Концепция Зельтманна, разумеется, включала и запрет на курение во всех служебных помещениях, словно из-за этого лишения крепла злая хватка у сколоченных им групп. Тойера такая мера не задела — он сам уже несколько лет назад бросил курить вопреки всем общепризнанным моделям никотиновой зависимости. Штерн не курил вообще — берег здоровье, Лейдиг курил тайком — боялся матери. Зато Хафнер по-прежнему не вынимал изо рта сигарету и при необходимости готов был заткнуть сигнализатор дыма старыми носками. Вот и сейчас он дымил как паровоз, так как дама из прокуратуры еще не появилась.
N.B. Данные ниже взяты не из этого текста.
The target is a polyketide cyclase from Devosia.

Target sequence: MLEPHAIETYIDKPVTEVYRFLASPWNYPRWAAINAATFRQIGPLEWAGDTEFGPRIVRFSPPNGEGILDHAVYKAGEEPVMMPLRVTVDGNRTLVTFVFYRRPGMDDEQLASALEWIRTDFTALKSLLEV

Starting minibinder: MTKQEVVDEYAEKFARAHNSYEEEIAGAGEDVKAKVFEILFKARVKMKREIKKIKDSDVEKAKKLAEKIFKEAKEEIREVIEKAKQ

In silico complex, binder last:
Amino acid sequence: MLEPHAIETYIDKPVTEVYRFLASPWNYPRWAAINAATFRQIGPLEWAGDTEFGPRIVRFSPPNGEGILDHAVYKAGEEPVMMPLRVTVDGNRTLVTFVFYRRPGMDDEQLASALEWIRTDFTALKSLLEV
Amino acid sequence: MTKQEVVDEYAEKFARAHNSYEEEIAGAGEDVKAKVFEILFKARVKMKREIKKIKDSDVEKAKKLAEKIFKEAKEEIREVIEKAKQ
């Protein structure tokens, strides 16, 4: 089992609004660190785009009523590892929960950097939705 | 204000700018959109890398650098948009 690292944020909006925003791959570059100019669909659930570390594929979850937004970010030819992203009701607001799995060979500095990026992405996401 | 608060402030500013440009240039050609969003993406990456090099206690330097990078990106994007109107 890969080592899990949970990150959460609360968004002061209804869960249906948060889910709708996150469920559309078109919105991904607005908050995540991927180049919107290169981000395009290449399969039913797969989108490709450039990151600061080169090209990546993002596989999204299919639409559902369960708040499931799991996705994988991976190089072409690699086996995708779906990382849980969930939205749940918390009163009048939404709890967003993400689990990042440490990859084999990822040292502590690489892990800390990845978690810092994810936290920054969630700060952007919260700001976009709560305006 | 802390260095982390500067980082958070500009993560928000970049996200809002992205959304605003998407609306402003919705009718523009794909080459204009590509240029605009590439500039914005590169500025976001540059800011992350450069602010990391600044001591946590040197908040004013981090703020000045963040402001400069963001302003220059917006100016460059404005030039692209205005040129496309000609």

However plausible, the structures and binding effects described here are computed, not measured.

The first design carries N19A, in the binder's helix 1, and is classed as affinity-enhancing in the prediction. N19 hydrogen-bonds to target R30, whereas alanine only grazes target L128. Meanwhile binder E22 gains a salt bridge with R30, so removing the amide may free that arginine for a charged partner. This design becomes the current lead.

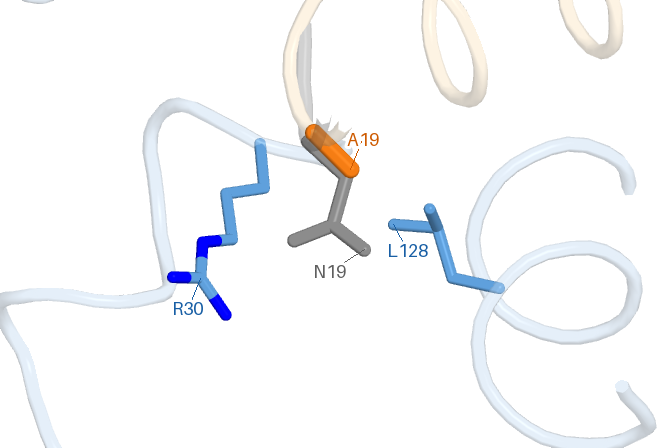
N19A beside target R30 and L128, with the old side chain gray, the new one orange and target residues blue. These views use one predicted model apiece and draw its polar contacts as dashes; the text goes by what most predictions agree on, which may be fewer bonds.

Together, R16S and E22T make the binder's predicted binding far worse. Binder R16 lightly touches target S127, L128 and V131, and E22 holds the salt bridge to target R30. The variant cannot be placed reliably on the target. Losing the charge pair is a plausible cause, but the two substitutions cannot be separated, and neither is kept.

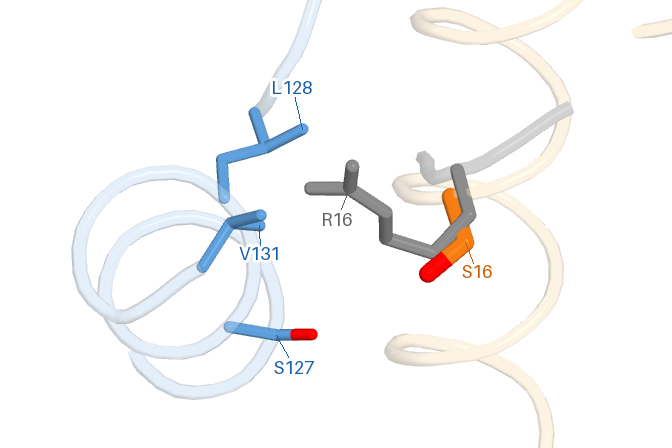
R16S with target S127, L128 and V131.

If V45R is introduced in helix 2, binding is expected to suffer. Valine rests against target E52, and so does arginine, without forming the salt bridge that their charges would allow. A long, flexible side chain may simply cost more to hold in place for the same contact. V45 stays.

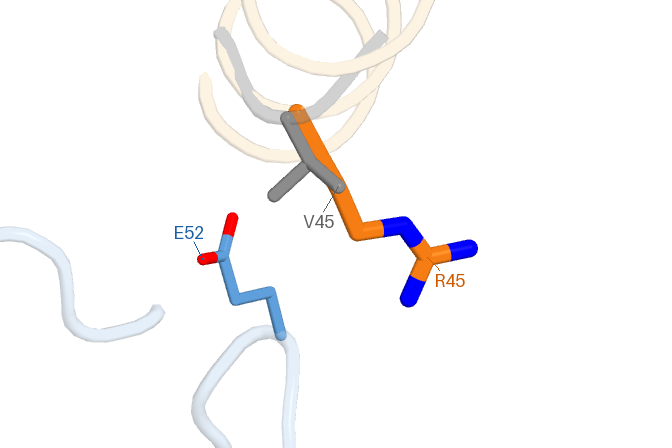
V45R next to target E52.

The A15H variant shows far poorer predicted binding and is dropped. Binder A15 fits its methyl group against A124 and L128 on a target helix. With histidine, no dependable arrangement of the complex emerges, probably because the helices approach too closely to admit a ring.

Лейдиг не счел нужным менять свою элегантную позу только из-за того, что в кабинет вошли его коллеги и шеф: он развалился в кресле, положил ноги на стол и сцепил на затылке пальцы; одет он был безупречно, но старомодно — единственный ходил в костюме. Порой он излучал бездонную самоуверенность, но только тогда, когда рядом не было его матери.
Хафнер не мог или не желал отказаться от своей гипотезы. Он снова забубнил о «масленичном деликте». Но от него просто отмахнулись, не тратя времени на комментарии.
— Он зацепился за мост Теодора Хойса, — проговорил Штерн. — Значит, он не мог с него ни спрыгнуть, ни упасть, ни быть сброшенным, ведь тогда его понесло бы дальше, течение там не приведи Господь. Кроме того, там нашлись бы и свидетели происшествия.
Тойер кивнул.
Лейдиг, зевнув, сказал:
— Значит, он воспользовался Старым мостом или даже плотиной.
Хафнер упрямо потряс головой; было видно, как сильно его задела эта история.